Se davvero Bruno Vespa pensa (ma poi si è scusato o forse no) che il terremoto sia una grande occasione per fare ripartire il PIL non è colpa sua. No. È la naturale involuzione di un capitalismo umano prima ancora che economico: la crescita e la produttività a tutti i costi è il comandamento moderno e alla fine risulta perfino normale che i portatori servili di questo credo finiscano per tradirsi in diretta televisiva. E forse, del resto, non è nemmeno un tradimento consapevole: l’Europa crede nel PIL come metro di misura universale. Il prodotto interno lordo della dignità e della felicità, invece, è solo la curva di una minoranza fastidiosa.

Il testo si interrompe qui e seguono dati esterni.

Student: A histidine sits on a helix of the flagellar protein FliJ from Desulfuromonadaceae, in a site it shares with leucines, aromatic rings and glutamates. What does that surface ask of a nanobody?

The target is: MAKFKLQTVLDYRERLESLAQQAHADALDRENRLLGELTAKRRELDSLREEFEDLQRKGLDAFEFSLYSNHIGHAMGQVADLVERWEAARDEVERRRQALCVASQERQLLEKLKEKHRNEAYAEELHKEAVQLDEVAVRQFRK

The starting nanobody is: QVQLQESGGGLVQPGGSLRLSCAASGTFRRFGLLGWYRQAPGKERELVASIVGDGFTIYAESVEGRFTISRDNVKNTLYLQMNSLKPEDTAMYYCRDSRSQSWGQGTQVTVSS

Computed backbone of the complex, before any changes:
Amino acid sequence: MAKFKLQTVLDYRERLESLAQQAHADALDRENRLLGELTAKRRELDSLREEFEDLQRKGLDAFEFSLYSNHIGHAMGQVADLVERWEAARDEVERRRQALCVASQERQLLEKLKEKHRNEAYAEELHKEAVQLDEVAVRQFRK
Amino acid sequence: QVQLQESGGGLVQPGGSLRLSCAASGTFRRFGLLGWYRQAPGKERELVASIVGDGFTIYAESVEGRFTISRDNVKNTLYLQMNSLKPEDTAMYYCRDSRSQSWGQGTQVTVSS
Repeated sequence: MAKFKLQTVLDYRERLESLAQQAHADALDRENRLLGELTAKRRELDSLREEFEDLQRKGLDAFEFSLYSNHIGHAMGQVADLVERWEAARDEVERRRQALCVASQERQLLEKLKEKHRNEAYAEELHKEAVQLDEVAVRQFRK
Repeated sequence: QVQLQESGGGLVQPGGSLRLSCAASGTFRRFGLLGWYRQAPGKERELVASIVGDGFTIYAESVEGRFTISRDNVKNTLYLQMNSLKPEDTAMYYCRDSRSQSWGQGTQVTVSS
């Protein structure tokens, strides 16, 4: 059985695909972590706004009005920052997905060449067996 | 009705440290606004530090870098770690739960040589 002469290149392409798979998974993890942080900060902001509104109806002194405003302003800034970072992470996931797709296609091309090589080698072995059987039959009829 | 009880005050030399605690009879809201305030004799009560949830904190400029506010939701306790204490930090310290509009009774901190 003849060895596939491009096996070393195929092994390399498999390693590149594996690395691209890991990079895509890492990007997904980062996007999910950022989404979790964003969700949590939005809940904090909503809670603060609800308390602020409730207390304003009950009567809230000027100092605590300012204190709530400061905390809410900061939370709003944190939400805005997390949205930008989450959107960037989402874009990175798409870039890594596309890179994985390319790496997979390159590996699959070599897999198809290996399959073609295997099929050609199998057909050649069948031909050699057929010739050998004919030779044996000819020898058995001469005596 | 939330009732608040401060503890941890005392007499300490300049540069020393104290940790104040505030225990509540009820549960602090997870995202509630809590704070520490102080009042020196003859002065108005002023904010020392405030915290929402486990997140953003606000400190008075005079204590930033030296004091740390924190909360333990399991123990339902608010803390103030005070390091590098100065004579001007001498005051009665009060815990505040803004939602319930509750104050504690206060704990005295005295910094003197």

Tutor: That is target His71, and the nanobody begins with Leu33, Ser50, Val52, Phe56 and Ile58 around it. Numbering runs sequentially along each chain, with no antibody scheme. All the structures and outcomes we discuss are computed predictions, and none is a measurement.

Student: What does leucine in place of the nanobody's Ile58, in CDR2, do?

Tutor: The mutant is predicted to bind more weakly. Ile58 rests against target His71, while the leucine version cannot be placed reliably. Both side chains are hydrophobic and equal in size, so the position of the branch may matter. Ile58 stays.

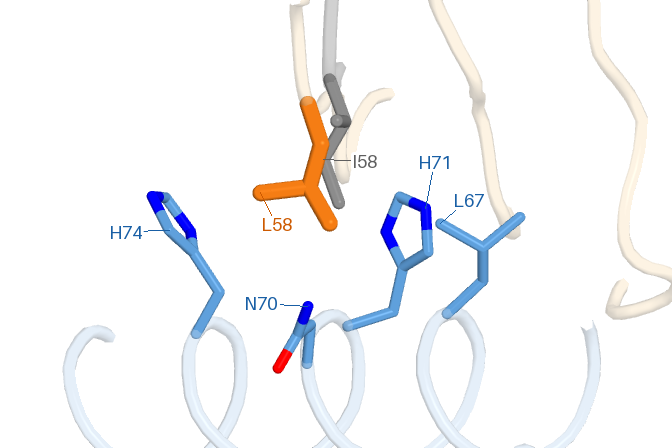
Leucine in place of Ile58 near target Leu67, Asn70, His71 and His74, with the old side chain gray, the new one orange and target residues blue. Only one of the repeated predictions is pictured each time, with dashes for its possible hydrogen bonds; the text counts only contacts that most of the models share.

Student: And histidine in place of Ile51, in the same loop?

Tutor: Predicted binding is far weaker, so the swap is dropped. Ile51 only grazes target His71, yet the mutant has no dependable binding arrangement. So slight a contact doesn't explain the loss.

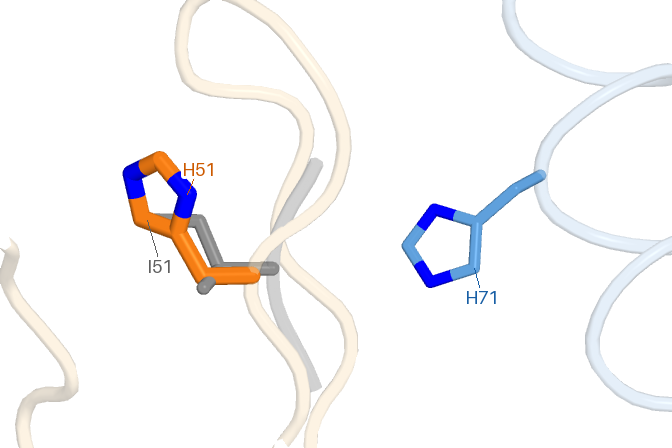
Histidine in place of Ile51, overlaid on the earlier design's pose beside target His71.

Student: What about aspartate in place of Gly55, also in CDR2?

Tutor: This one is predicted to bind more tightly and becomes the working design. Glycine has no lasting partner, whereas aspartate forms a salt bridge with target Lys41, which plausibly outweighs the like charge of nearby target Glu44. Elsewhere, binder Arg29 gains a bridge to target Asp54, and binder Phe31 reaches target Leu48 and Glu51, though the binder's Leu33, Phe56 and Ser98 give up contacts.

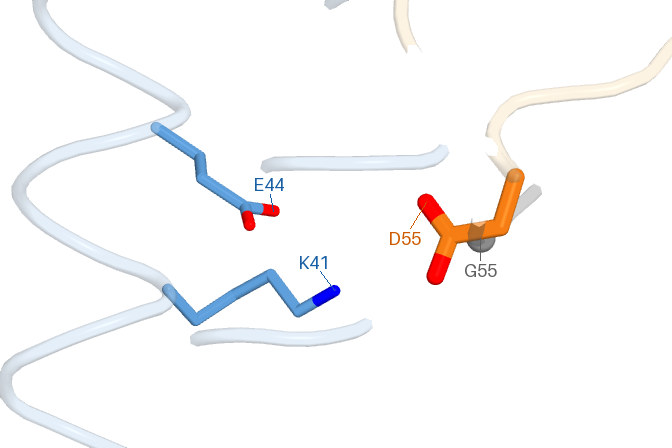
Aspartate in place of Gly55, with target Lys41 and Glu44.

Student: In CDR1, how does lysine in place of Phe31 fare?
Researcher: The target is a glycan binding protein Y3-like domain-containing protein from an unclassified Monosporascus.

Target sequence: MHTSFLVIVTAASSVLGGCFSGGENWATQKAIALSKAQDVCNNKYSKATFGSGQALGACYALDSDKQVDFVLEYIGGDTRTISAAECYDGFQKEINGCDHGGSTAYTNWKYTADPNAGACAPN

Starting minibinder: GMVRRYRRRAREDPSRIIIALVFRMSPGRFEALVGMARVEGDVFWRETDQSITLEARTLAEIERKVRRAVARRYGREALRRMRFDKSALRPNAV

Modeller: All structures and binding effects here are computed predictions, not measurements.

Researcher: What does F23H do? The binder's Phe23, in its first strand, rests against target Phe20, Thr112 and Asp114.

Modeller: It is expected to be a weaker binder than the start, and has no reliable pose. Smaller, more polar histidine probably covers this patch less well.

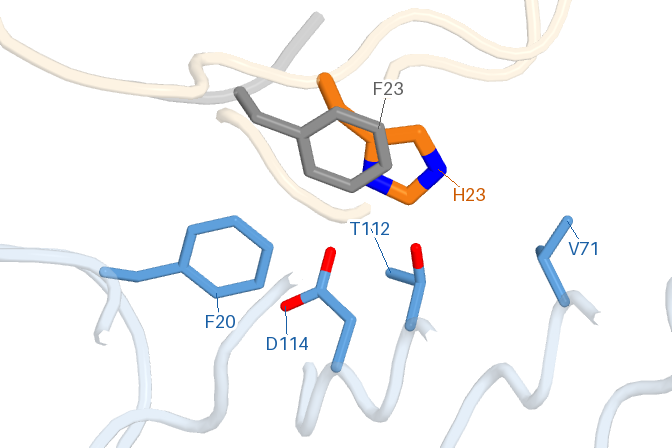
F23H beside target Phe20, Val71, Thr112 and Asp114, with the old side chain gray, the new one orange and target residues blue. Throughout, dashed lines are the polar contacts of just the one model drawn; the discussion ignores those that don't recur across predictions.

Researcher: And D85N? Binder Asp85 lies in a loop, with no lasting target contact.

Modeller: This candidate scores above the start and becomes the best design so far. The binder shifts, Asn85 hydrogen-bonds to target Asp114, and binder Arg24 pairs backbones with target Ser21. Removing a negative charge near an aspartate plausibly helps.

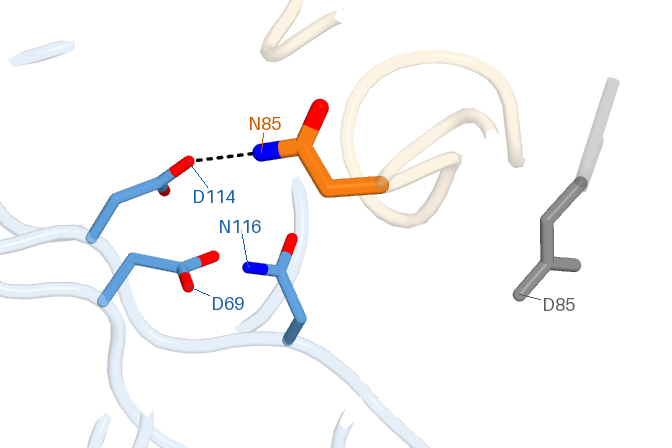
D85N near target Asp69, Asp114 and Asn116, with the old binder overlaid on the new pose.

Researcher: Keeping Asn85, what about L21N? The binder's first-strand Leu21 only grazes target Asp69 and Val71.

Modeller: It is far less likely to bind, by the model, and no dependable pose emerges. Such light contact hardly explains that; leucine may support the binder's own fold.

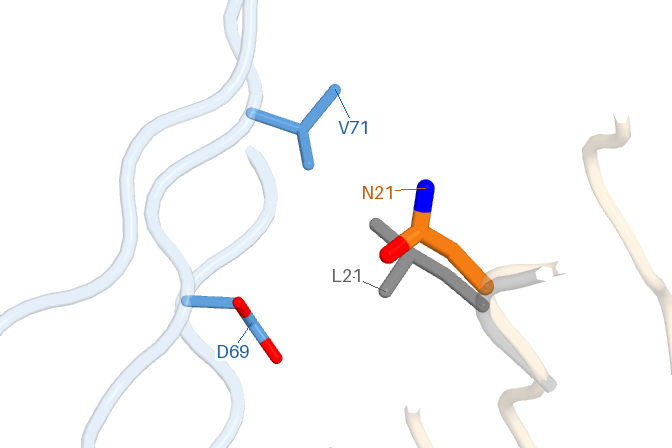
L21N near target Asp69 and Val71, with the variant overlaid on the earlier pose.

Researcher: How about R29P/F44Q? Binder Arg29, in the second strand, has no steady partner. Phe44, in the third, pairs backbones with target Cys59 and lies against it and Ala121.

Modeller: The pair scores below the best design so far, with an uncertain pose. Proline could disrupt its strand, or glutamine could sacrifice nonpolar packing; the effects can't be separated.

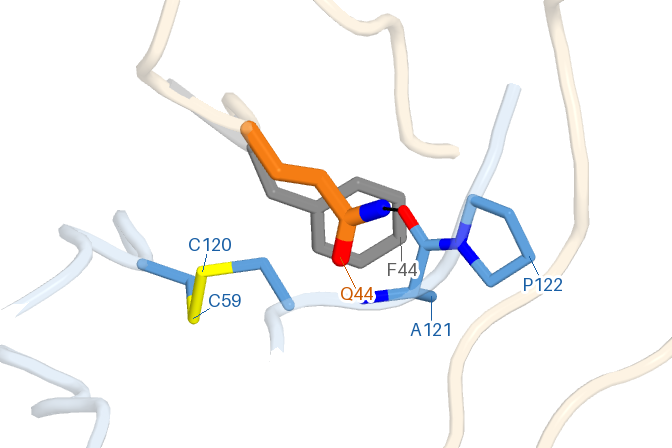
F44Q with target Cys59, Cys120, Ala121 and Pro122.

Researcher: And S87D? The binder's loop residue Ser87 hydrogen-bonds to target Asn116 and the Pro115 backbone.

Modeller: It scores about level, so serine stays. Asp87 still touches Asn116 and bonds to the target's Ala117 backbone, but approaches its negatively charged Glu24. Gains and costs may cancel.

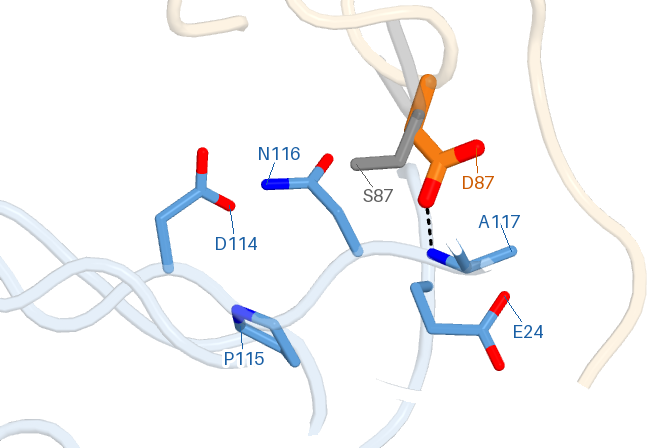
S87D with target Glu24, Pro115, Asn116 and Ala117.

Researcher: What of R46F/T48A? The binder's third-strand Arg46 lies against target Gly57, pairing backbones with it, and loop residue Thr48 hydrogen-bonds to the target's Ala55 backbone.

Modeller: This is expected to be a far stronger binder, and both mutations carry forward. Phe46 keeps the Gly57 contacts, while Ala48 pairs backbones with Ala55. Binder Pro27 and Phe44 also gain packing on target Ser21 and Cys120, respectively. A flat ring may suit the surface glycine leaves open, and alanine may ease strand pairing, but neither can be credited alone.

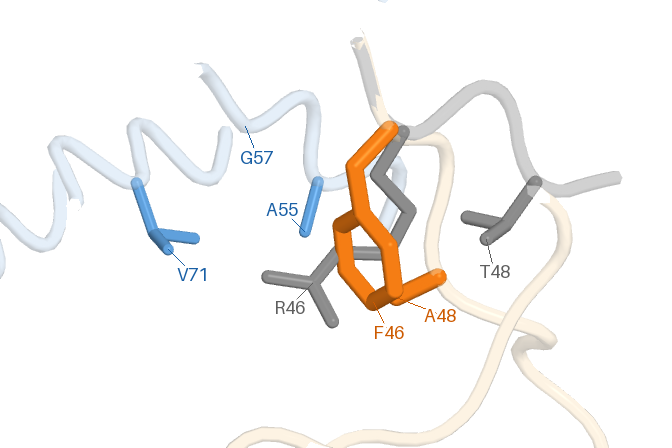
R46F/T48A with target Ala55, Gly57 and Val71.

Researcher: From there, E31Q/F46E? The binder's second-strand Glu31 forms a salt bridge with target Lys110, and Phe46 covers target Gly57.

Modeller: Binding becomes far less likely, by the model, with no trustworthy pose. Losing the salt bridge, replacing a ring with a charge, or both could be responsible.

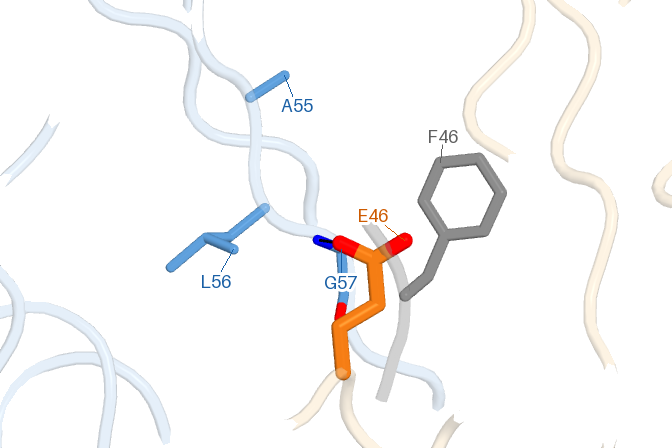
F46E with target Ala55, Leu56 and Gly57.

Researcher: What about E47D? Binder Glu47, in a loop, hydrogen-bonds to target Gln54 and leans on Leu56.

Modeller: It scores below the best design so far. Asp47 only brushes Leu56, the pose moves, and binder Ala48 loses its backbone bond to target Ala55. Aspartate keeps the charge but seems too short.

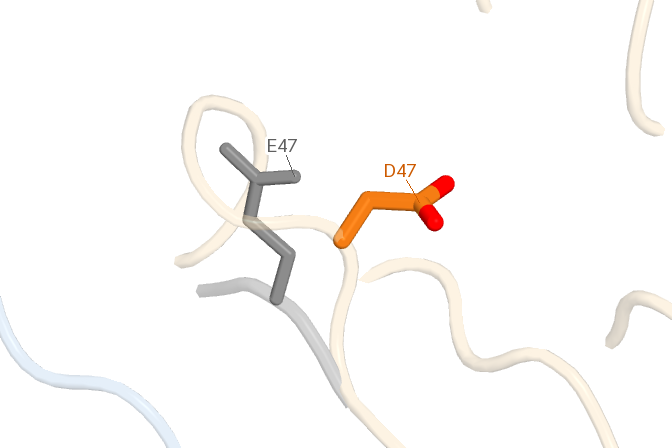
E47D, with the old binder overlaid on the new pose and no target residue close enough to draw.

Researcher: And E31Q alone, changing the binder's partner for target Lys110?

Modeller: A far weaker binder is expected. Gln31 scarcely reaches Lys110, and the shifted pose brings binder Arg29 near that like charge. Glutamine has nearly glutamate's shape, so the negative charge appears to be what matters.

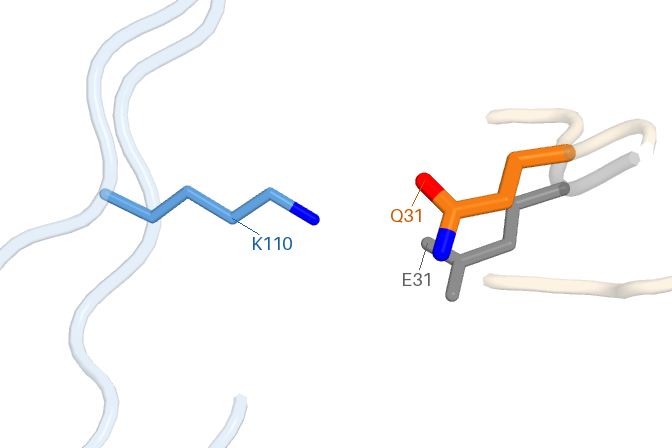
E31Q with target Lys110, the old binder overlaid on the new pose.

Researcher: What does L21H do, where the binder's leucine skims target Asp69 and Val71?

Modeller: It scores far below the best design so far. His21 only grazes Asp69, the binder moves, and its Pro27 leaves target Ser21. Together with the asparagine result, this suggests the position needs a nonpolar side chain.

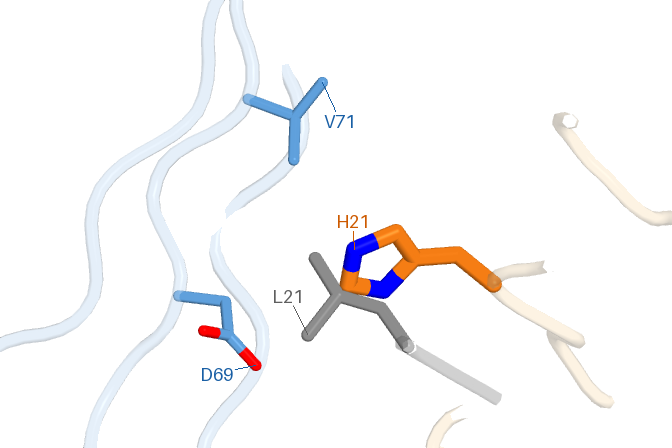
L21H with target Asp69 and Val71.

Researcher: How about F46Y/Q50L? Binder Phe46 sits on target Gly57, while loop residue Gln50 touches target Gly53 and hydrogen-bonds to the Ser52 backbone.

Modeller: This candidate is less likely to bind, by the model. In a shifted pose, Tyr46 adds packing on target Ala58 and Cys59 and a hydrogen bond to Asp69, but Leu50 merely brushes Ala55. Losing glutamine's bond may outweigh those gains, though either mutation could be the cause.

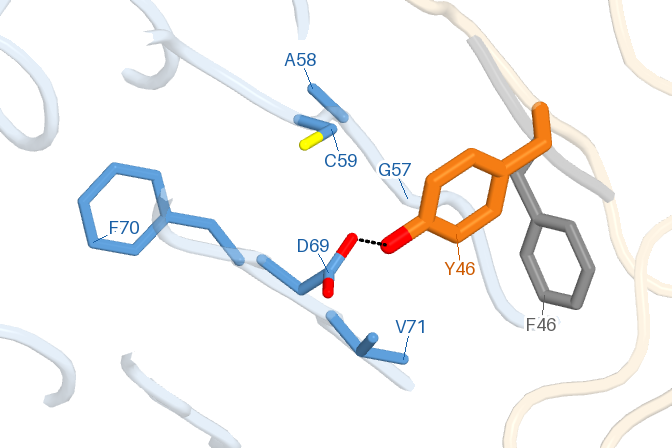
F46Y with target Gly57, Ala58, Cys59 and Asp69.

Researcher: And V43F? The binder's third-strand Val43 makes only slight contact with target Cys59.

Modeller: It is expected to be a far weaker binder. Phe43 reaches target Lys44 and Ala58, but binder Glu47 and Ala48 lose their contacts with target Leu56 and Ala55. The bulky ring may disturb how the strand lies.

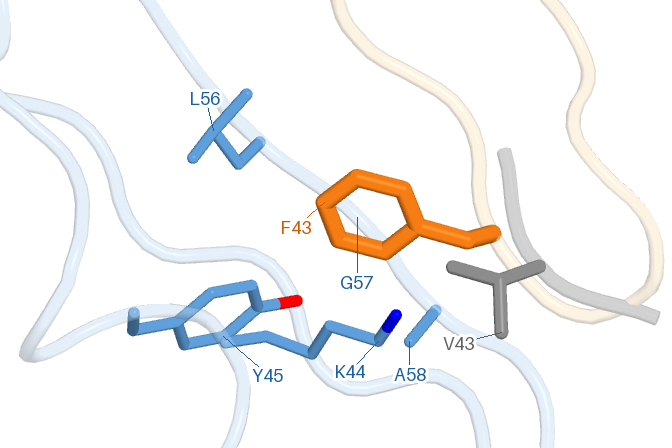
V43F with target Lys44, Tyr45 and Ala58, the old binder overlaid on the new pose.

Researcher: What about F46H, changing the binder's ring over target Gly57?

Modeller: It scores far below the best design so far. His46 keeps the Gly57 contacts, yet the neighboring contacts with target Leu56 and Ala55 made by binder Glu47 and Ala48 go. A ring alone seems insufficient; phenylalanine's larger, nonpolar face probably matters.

A pensarci bene anche il fatto che Marchionne dia lezioni di etica all’imprenditoria italiana (lui che è vigliaccamente e furbescamente scappato dall’Italia portandosi dietro quel che resta telex Fiat) si inserisce perfettamente in questo percorso. Sono solo i sintomi di una malattia ben più radicata e vasta. E solidale. Ma solidale sul serio. Corporativa ai massimi livelli.
Perché altrimenti si potrebbe pensare che anche il danneggiamento della vigna di Vespa (la notizia è qui) sia semplicemente una piccola occasione per la ripresa dell’economia. O no?